### Task details
Stop after the line containing "The starting minibinder": print each line exactly from the first line of the listing up to that point.

+++++

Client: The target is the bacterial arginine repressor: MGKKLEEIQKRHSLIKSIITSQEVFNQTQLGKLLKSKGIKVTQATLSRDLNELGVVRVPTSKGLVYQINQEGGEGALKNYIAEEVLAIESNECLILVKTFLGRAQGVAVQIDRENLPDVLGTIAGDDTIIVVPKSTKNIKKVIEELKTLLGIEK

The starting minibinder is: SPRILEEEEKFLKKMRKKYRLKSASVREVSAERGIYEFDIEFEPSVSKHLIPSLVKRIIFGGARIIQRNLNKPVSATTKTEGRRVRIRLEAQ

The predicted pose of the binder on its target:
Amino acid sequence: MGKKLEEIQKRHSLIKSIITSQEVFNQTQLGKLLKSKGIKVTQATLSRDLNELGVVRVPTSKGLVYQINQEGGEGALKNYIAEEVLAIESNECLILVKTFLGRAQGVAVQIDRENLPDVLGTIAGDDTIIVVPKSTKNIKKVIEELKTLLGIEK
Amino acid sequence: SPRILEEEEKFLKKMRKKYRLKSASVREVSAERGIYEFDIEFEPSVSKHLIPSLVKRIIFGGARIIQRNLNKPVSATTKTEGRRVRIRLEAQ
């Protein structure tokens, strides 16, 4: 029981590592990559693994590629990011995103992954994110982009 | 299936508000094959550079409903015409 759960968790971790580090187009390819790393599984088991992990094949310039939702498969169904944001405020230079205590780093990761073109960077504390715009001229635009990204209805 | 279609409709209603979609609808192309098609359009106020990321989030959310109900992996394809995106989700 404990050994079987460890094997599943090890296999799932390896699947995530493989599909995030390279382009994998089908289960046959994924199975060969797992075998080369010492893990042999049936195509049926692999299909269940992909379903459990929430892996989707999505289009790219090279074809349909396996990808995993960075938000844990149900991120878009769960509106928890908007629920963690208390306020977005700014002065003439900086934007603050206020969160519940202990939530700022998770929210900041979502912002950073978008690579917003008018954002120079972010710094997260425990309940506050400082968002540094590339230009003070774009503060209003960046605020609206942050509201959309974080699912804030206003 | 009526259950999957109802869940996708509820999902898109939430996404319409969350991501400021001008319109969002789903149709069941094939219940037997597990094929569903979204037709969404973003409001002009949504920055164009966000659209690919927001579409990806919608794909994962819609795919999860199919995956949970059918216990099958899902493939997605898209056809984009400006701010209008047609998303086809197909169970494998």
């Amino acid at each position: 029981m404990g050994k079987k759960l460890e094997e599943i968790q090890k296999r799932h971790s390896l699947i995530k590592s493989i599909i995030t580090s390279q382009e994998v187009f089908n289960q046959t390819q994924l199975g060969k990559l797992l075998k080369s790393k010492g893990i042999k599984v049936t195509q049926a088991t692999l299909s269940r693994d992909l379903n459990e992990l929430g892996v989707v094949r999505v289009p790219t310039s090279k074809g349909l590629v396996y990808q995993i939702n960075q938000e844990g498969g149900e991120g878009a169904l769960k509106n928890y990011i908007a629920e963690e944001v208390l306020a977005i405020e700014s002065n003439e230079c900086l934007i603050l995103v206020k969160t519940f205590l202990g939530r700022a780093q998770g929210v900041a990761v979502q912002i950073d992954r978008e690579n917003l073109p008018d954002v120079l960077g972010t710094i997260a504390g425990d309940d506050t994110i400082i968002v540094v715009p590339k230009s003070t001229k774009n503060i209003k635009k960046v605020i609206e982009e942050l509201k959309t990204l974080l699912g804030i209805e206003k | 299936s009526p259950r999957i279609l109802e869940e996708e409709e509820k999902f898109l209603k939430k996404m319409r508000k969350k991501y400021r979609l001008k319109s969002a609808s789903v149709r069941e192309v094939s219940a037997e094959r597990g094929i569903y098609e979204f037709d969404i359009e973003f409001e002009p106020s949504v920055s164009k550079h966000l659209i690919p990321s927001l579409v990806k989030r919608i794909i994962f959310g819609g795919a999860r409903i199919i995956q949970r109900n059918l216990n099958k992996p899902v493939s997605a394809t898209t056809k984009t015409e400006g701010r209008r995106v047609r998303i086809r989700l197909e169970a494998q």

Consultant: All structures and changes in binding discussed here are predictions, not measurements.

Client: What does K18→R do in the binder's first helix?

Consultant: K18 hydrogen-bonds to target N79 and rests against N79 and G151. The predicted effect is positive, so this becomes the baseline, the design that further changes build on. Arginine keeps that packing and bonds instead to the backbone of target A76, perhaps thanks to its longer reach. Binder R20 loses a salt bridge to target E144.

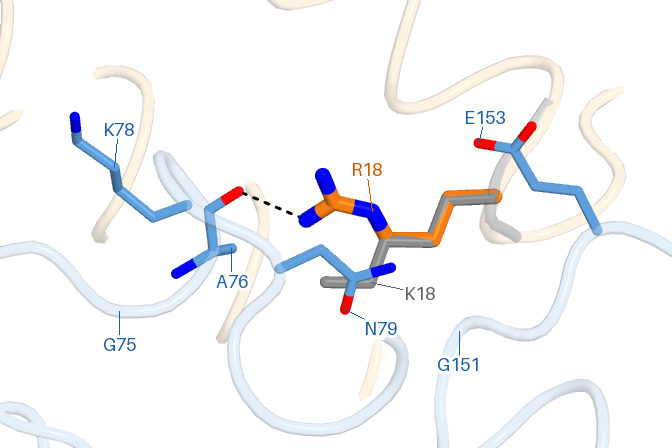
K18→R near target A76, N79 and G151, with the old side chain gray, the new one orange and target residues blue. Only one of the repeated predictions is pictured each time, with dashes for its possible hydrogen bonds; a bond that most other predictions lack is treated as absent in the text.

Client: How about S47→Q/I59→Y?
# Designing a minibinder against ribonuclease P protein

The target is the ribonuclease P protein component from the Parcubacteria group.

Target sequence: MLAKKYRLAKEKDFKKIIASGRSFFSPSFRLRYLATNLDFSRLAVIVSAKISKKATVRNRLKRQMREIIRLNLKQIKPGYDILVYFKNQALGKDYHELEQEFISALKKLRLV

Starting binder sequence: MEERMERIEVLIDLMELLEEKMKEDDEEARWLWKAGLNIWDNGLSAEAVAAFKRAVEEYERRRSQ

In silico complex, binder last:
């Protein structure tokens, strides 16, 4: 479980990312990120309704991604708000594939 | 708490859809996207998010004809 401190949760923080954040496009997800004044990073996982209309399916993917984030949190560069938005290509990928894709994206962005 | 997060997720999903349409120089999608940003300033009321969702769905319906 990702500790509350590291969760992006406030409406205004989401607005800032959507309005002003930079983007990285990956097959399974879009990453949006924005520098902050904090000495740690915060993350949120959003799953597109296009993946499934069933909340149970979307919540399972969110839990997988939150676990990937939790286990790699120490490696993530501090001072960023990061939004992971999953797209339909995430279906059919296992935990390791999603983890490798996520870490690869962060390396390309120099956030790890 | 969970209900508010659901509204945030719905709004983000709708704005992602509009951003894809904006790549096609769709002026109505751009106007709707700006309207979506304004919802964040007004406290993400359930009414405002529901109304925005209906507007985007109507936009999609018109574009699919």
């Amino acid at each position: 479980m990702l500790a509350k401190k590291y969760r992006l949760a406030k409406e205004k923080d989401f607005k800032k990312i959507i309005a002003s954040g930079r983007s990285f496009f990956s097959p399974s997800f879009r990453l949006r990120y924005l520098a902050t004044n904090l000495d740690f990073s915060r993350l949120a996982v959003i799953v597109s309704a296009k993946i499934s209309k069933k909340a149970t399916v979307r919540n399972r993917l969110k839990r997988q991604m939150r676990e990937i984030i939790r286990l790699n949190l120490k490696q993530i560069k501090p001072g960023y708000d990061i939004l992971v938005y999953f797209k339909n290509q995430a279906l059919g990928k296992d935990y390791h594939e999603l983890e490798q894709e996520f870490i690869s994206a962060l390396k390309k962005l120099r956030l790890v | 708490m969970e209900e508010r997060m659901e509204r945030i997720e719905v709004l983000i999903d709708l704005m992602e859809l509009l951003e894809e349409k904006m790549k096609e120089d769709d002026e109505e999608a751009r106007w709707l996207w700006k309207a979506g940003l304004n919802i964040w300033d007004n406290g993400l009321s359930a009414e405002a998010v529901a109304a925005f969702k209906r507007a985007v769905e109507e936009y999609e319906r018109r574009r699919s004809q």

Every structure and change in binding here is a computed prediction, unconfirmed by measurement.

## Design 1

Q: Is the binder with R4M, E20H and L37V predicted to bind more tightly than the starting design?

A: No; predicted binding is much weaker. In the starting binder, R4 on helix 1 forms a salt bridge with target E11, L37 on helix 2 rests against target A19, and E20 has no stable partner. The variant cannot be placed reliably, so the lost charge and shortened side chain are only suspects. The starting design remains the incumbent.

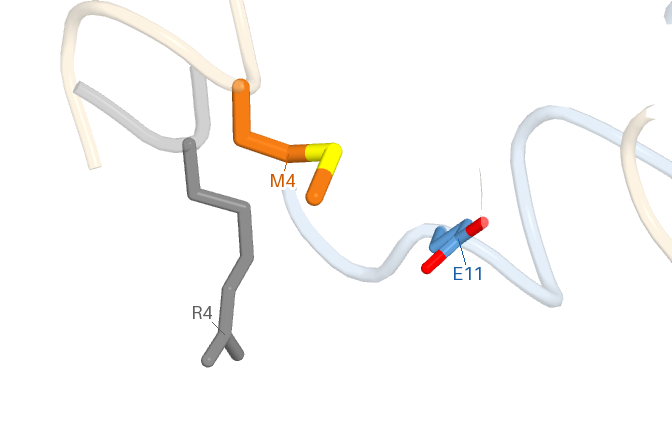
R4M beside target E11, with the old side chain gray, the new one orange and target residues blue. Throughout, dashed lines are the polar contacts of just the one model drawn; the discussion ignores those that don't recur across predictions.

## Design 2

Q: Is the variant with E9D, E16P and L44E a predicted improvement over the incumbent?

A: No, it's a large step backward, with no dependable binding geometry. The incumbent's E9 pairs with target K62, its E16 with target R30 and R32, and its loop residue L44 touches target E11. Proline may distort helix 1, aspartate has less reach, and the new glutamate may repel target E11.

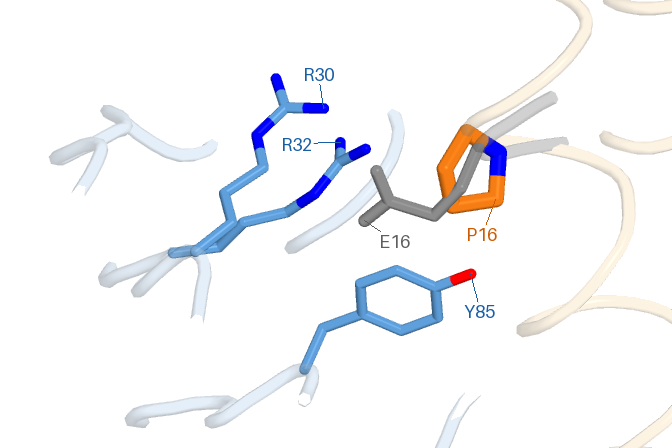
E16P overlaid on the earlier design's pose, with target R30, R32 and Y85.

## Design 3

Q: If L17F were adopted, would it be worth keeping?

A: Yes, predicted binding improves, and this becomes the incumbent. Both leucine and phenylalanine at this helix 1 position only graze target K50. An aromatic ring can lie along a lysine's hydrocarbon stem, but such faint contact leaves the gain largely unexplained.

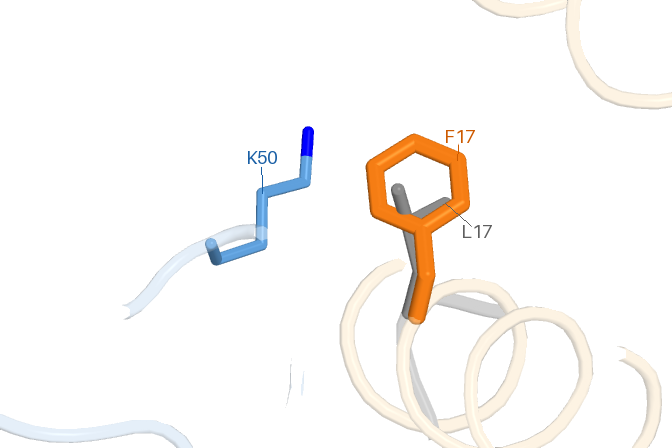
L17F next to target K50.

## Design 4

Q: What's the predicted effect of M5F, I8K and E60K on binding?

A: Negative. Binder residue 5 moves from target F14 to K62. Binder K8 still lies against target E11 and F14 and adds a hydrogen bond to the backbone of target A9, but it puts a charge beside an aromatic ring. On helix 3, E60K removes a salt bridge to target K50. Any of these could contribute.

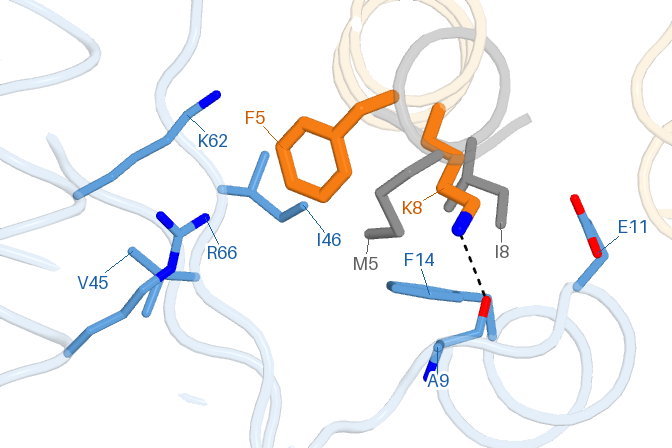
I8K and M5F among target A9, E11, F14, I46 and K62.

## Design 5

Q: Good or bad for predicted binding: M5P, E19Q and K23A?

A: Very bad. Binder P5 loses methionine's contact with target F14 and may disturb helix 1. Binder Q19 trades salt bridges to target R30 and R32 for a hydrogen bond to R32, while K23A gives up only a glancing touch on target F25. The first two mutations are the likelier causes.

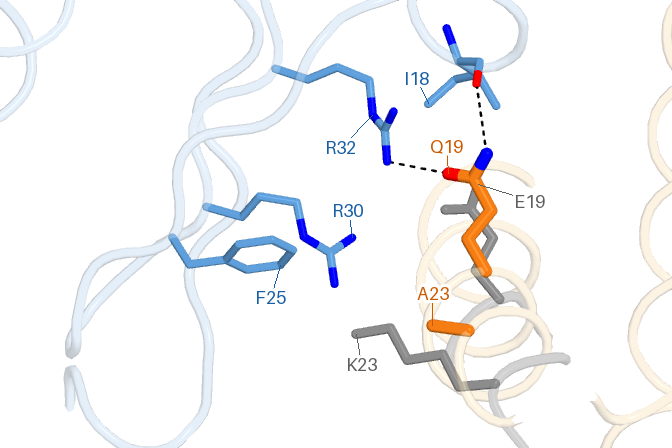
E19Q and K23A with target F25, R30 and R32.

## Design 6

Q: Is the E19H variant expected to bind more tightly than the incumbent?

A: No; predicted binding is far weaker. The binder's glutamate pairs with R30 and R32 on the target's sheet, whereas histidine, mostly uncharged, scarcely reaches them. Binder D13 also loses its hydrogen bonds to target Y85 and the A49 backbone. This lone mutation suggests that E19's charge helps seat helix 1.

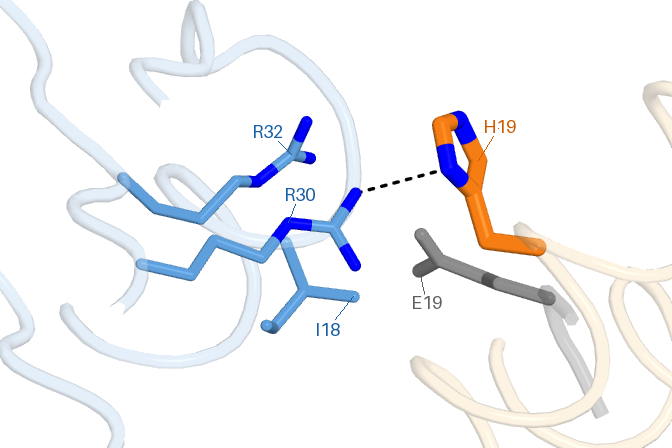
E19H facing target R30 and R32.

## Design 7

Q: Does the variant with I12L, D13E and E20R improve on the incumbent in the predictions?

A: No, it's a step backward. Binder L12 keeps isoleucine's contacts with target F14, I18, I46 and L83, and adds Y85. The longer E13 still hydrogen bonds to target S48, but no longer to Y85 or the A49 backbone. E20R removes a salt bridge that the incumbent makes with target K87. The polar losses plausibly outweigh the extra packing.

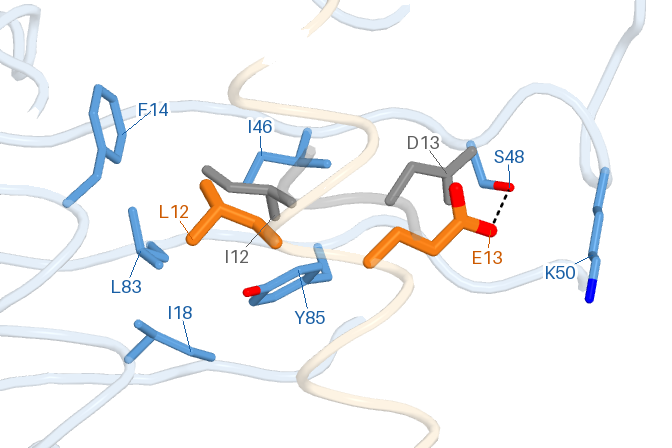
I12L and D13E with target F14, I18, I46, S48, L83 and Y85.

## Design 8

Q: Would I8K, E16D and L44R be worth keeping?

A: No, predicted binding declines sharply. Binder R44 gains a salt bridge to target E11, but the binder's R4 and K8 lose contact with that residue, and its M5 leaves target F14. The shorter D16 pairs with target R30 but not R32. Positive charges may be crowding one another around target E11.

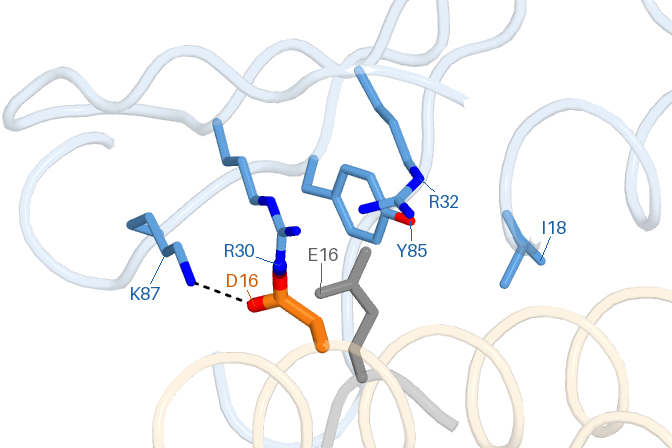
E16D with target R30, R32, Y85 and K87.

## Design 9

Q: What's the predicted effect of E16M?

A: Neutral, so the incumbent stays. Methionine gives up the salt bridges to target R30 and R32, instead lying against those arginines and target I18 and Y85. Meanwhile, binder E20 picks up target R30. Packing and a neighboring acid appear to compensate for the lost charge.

+++++

### Problem solution
Client: The target is the bacterial arginine repressor: MGKKLEEIQKRHSLIKSIITSQEVFNQTQLGKLLKSKGIKVTQATLSRDLNELGVVRVPTSKGLVYQINQEGGEGALKNYIAEEVLAIESNECLILVKTFLGRAQGVAVQIDRENLPDVLGTIAGDDTIIVVPKSTKNIKKVIEELKTLLGIEK

The starting minibinder is: SPRILEEEEKFLKKMRKKYRLKSASVREVSAERGIYEFDIEFEPSVSKHLIPSLVKRIIFGGARIIQRNLNKPVSATTKTEGRRVRIRLEAQ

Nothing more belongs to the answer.